“A vida em si, cada momento da vida, cada gota sua, aqui, neste instante, agora, ao sol, era suficiente. Demasiado, até.”
Há já alguns anos, no Porto, eu quase tive uma rua assim, e um jardim profundo muito perto, e outro, não muito longe, onde a brancura dos cisnes abandonava a água para invadir a sombra azul dos jacarandás.
As casas não se distinguiam umas das outras na sua banalidade forrada de azulejos, sem degraus exteriores a descer ou a subir ao portal, é certo.
As cidades, por toda a parte, tornaram-se insuportáveis. Só algumas muito raras escapam à danação: terão que ser pequenas e de província, naturalmente.

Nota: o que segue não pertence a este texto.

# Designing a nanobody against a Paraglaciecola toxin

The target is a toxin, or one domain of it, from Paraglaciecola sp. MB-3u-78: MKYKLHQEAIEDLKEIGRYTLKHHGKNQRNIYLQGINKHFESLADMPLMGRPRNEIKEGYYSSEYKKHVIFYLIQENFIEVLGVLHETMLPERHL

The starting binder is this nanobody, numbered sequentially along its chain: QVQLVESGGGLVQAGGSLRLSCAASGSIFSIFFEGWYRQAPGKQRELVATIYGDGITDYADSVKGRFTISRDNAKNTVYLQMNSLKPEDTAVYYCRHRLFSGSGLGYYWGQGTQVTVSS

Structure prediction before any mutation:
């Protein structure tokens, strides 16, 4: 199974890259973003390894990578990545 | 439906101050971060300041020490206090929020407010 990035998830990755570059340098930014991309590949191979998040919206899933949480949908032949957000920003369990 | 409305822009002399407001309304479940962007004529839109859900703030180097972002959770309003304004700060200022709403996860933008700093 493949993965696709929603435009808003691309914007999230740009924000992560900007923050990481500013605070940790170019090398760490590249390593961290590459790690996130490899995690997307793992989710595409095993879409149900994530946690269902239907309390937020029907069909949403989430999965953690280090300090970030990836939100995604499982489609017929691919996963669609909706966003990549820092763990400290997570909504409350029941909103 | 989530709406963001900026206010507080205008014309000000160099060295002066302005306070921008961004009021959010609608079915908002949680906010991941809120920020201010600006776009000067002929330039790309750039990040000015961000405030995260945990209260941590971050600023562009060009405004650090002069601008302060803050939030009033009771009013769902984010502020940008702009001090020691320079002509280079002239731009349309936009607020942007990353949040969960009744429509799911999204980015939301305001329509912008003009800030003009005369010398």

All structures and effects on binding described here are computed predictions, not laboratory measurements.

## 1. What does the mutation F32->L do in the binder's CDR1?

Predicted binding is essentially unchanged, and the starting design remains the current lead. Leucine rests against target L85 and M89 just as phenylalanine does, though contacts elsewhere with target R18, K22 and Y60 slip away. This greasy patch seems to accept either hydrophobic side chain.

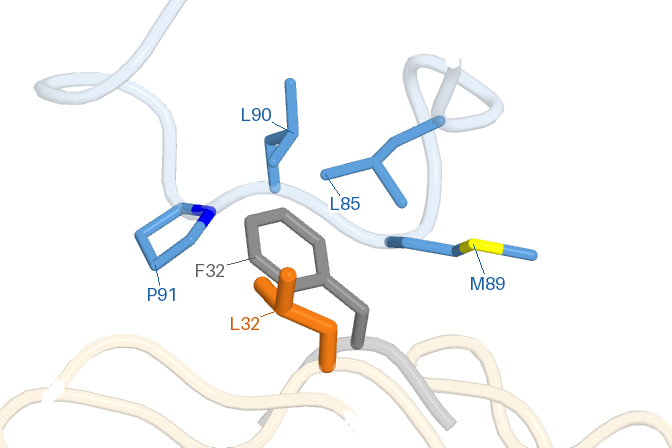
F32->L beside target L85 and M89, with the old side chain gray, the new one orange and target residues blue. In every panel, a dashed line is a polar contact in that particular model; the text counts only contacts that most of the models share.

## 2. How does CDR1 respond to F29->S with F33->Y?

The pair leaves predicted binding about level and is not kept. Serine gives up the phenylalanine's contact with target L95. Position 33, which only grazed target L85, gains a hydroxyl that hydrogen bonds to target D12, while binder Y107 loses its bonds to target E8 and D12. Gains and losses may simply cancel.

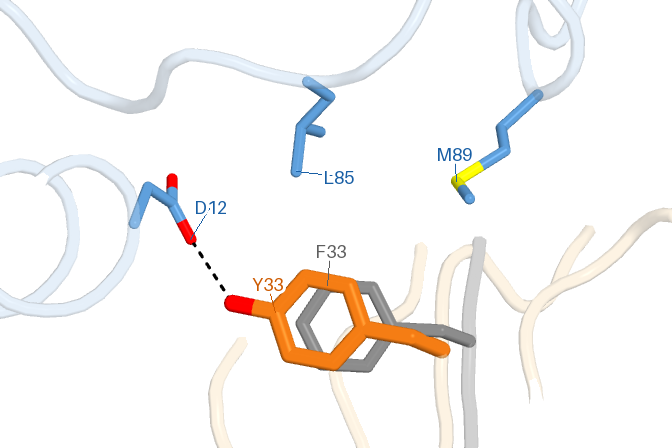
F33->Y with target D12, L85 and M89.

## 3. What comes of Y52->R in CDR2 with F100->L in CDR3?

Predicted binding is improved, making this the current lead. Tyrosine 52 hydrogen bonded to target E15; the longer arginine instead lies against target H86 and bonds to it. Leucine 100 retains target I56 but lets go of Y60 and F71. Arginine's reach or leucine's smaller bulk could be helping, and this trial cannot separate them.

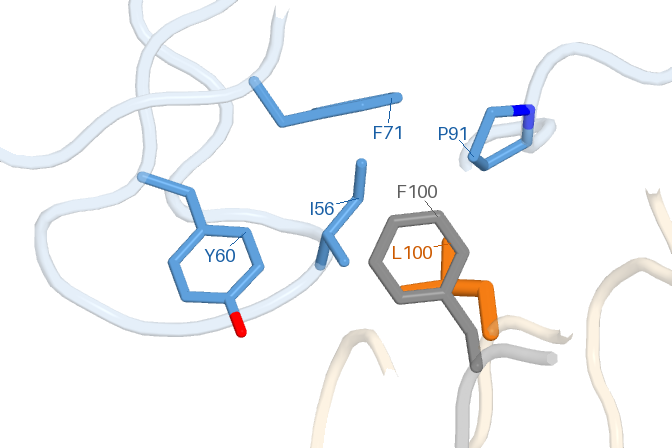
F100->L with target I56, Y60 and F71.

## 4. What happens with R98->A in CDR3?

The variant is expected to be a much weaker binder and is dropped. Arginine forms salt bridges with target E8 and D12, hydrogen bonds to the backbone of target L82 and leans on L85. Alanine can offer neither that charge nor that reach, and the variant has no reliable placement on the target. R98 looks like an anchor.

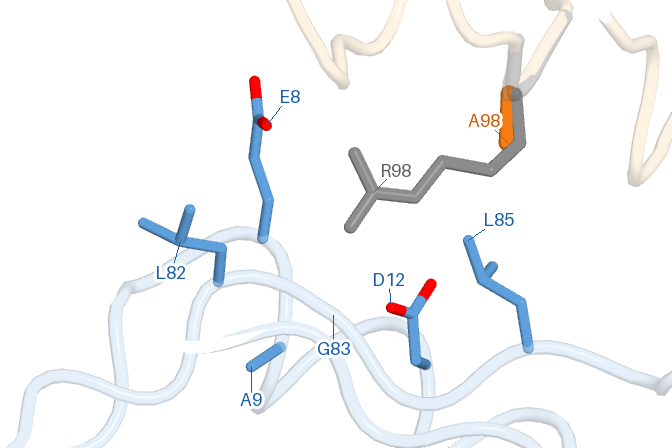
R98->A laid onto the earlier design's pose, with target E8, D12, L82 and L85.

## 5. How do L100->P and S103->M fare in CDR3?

O Porto, além das privilegiadas residências cercadas de muros espessos como muralhas, tem ainda um ou outro jardim, uma ou outra rua a lembrar aquela em que me refugiei. Mas a cidade o que tem, sobretudo, é carácter – um carácter que faz do cidadão do Porto o mais belo estilo de se ser português.
Esta cidade, cujo espírito exasperado e viril fez do granito escuro das suas pedras espelho da própria alma; esta cidade, cuja gente tem uma rudeza de fala e de gestos que lhe vai a matar com o seu ódio à futilidade e à hipocrisia; esta cidade, que herdou da aspereza do solo e do carão duro do rio uma solidez que leva às coisas da arte e do coração; esta cidade, deixa-me repeti-lo, com o seu carácter eminentemente democrático e popular, torna, por comparação, o resto do país, com excepção do Alentejo e do Alto Douro, completamente amorfo. A maior virtude do Porto foi Almeida Garrett, o mais genial dos seus filhos, quem a pôs em evidência, ao dizer que “se, na nossa cidade, há muito quem troque o ‘b’ por ‘v’, há muito pouco quem troque a liberdade pela servidão”. (…)

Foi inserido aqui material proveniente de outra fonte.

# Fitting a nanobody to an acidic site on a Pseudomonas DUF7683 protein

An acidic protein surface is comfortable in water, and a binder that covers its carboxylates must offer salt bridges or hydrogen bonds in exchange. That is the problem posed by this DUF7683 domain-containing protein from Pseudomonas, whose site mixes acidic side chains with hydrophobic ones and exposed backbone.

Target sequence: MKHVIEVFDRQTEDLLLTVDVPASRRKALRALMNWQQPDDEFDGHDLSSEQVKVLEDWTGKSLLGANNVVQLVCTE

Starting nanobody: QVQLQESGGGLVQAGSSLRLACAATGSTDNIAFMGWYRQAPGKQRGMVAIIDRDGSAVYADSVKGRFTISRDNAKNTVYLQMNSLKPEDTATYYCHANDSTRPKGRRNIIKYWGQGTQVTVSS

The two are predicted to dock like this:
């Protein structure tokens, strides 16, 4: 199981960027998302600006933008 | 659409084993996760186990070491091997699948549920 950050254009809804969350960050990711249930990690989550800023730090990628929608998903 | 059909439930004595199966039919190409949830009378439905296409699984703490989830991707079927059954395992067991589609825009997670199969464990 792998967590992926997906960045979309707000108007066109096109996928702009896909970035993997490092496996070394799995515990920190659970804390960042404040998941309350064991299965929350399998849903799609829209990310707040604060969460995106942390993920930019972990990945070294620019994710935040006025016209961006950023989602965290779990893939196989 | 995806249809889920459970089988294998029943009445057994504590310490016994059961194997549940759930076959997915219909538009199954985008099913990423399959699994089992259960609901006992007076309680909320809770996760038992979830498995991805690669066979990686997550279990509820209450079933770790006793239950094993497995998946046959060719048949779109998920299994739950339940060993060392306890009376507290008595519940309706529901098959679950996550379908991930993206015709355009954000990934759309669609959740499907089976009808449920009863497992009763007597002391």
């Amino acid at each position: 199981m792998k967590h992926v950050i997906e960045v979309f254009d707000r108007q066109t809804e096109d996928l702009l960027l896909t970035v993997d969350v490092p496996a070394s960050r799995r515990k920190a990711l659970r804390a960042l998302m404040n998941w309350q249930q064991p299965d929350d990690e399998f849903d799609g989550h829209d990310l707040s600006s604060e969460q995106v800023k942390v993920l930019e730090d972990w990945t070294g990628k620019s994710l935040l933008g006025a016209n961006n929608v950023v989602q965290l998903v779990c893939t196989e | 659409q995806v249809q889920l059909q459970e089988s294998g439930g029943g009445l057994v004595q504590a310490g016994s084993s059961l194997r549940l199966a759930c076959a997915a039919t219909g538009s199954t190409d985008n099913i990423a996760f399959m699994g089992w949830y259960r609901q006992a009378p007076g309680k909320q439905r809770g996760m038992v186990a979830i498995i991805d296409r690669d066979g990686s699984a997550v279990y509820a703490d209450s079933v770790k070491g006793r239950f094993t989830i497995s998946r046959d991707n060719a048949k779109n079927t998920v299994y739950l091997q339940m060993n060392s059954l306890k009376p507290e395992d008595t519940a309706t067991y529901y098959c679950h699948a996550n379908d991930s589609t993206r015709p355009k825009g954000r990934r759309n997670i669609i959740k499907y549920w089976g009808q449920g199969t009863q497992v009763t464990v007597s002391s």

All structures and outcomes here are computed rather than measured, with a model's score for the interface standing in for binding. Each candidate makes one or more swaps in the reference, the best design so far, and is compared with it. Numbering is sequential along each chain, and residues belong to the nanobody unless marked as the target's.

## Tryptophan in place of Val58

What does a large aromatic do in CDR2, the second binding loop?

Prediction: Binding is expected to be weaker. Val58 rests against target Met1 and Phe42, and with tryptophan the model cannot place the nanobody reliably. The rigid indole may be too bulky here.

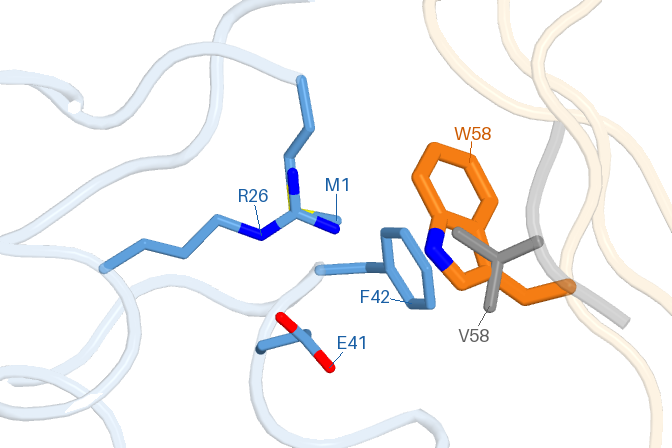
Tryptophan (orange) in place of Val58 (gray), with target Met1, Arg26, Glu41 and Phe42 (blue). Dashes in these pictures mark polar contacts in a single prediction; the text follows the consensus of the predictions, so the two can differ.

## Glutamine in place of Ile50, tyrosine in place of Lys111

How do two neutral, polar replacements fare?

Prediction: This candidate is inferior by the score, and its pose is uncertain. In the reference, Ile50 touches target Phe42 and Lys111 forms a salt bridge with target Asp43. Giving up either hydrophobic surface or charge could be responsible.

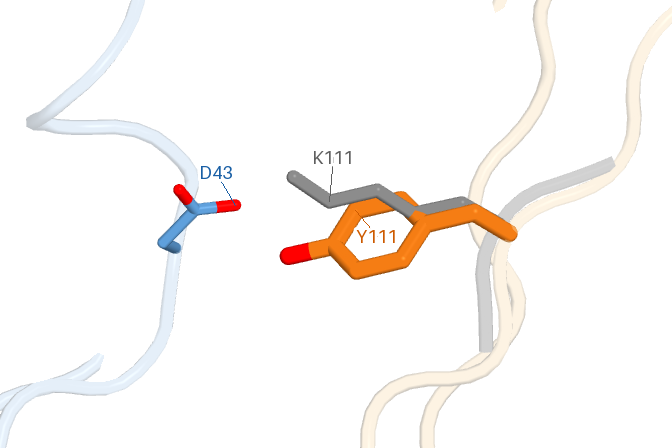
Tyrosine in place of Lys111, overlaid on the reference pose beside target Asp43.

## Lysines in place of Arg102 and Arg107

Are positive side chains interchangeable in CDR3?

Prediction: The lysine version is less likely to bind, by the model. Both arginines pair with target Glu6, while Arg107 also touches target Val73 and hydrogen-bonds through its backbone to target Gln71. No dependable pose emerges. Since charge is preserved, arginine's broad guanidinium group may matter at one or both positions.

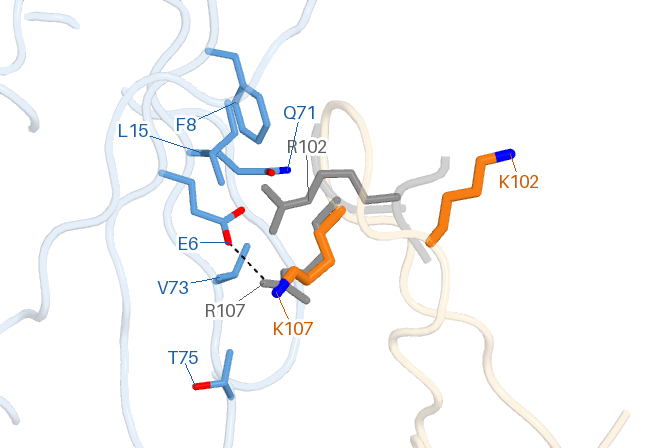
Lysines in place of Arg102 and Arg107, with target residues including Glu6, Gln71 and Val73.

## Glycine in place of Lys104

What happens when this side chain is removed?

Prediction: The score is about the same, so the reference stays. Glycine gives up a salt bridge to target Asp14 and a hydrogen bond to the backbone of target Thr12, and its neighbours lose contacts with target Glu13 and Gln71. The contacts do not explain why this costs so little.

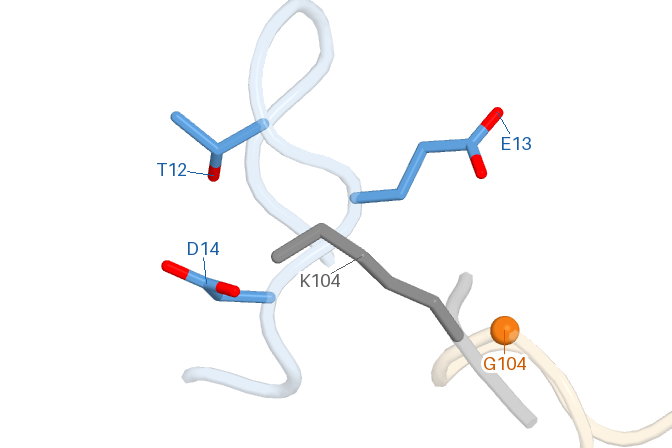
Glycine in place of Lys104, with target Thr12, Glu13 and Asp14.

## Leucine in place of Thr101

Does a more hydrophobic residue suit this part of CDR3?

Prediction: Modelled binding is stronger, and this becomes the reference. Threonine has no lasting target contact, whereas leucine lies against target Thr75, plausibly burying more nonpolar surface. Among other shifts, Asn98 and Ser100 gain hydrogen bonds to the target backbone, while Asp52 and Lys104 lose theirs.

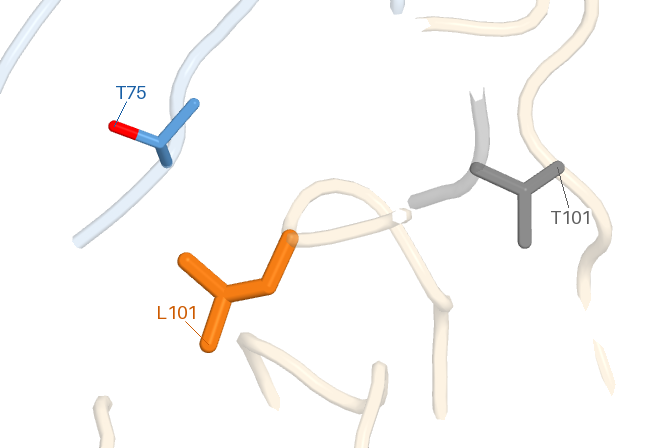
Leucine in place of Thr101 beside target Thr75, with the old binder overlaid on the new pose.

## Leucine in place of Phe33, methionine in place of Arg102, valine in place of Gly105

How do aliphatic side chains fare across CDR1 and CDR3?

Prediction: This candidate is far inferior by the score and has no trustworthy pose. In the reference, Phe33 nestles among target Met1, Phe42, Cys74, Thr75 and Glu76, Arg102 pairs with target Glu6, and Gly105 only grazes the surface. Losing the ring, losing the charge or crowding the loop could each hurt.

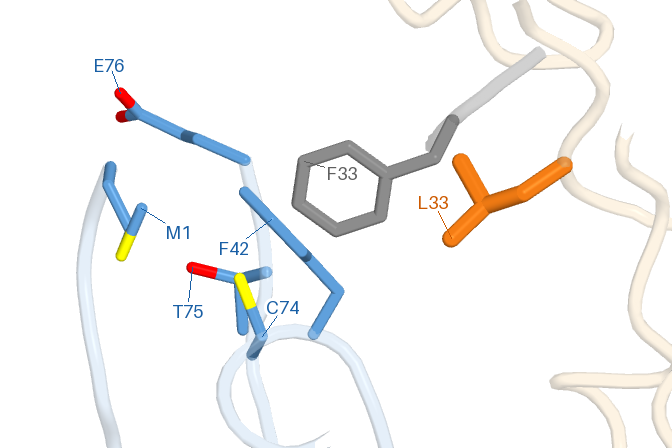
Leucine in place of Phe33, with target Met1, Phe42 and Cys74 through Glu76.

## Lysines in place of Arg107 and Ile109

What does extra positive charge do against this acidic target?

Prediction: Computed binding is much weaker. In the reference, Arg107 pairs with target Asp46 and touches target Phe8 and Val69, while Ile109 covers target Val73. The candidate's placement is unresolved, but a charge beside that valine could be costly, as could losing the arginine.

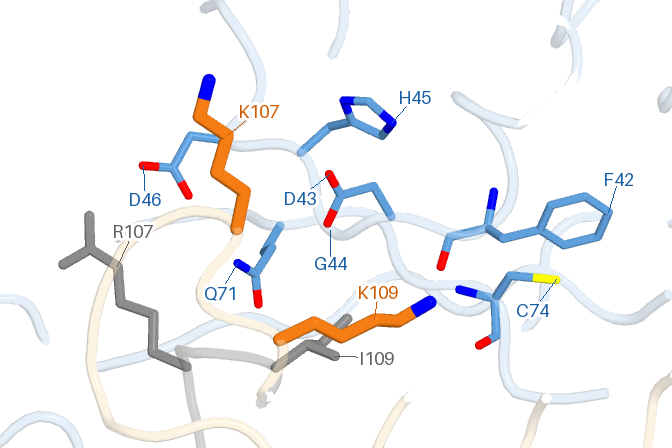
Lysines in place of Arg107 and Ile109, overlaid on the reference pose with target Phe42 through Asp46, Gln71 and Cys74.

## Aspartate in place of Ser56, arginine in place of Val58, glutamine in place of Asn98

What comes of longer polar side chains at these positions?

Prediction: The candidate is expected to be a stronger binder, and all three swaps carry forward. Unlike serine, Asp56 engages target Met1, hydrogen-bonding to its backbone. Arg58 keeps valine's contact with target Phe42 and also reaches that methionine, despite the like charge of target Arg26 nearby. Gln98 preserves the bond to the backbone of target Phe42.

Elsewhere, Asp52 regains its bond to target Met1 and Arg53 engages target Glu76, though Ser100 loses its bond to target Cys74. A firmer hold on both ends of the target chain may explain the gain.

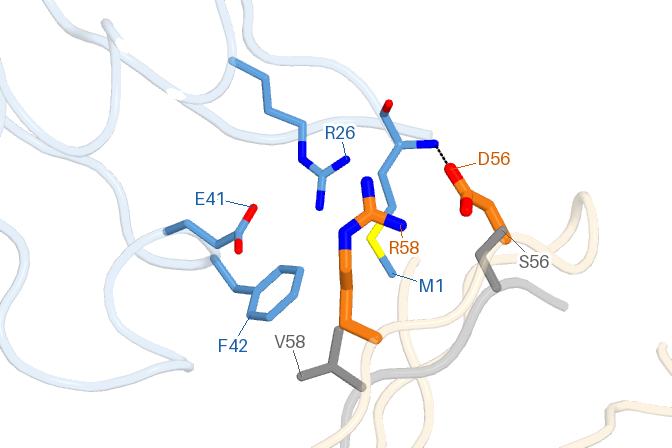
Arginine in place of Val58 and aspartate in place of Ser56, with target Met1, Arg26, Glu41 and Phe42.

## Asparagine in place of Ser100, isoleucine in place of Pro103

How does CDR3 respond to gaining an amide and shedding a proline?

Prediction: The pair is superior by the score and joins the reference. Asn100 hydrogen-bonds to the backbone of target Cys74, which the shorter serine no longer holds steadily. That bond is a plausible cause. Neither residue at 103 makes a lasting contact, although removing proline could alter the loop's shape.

O Porto é a mais fechada das nossas cidades (daí parecer tão secreta), e eu nunca procurei ganhar a sua confiança, quando a conheci já pertencia a outras luzes, a outras sombras. Vivendo nela como se nela não vivesse. (...)

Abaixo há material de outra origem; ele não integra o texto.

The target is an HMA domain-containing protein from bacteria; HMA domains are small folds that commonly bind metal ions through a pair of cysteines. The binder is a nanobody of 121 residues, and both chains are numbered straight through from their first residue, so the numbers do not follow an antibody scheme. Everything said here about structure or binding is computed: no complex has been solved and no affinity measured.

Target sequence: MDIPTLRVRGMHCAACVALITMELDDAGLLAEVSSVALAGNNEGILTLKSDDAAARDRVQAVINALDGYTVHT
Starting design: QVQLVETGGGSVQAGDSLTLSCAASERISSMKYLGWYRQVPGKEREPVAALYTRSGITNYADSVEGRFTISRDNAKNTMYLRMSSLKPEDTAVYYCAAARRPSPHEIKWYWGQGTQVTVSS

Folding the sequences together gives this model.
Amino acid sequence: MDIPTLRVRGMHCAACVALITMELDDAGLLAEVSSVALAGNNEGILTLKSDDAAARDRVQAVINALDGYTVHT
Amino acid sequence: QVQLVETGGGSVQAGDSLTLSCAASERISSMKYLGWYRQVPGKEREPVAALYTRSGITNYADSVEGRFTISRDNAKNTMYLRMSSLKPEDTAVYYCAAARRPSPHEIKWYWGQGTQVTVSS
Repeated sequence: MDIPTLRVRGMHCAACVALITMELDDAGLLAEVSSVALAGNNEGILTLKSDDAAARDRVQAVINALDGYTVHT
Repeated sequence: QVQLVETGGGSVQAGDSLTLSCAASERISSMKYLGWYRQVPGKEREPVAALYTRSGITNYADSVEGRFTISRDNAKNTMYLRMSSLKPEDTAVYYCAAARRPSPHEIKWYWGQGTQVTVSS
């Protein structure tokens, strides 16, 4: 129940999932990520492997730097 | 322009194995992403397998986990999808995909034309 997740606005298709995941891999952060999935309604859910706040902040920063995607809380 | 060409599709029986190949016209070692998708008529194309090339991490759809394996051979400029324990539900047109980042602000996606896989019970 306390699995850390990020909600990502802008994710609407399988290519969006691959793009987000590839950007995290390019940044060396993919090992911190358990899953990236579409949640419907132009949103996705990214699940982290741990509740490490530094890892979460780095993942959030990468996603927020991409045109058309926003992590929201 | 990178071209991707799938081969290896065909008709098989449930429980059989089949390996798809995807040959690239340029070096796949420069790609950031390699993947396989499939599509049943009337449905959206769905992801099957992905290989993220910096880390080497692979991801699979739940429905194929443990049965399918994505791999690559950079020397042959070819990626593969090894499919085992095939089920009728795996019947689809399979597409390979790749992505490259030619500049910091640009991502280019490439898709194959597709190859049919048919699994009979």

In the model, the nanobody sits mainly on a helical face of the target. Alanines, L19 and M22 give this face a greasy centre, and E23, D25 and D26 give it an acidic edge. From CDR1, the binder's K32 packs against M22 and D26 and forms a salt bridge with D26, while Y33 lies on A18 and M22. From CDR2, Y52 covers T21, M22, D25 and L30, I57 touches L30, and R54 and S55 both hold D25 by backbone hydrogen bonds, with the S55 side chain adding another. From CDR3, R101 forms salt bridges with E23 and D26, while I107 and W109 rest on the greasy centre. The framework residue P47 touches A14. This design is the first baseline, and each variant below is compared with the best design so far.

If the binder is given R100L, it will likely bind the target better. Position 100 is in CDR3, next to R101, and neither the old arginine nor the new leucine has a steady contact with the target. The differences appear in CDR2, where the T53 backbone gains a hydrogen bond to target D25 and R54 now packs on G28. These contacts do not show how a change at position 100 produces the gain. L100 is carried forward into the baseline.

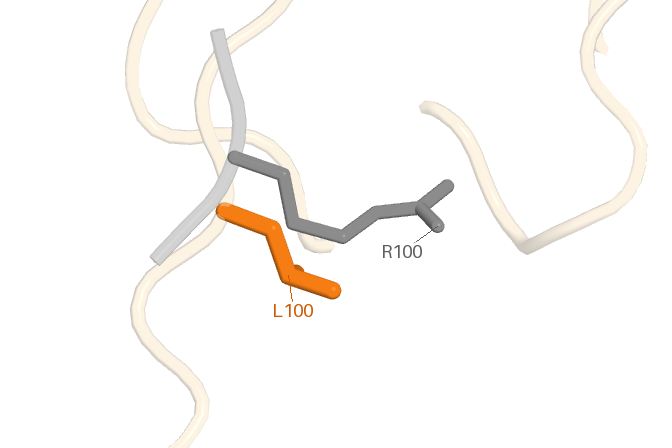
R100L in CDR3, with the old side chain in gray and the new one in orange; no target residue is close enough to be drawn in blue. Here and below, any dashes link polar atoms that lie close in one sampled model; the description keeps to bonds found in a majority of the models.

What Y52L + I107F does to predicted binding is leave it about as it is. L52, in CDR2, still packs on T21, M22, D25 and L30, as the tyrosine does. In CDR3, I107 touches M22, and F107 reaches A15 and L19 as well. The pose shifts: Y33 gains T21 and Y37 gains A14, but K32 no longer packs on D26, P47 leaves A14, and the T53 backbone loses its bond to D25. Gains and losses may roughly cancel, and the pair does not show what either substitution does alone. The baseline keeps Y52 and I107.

Os pescadores do paredão, cuja arte de paciência me lembra os miniaturistas persas, sonhando com fanecas ou enguias ou robalos; vou esquecer-me disso, porque o bonito é o repuxo, sobretudo quando o sol se mistura com as águas, e tudo é poeira doirada, como o Cabedelo, que volto a contemplar. Esta é a luz que gostaria de levar nos olhos quando morrer – a luz da Foz, atravessada por duas ou três gaivotas.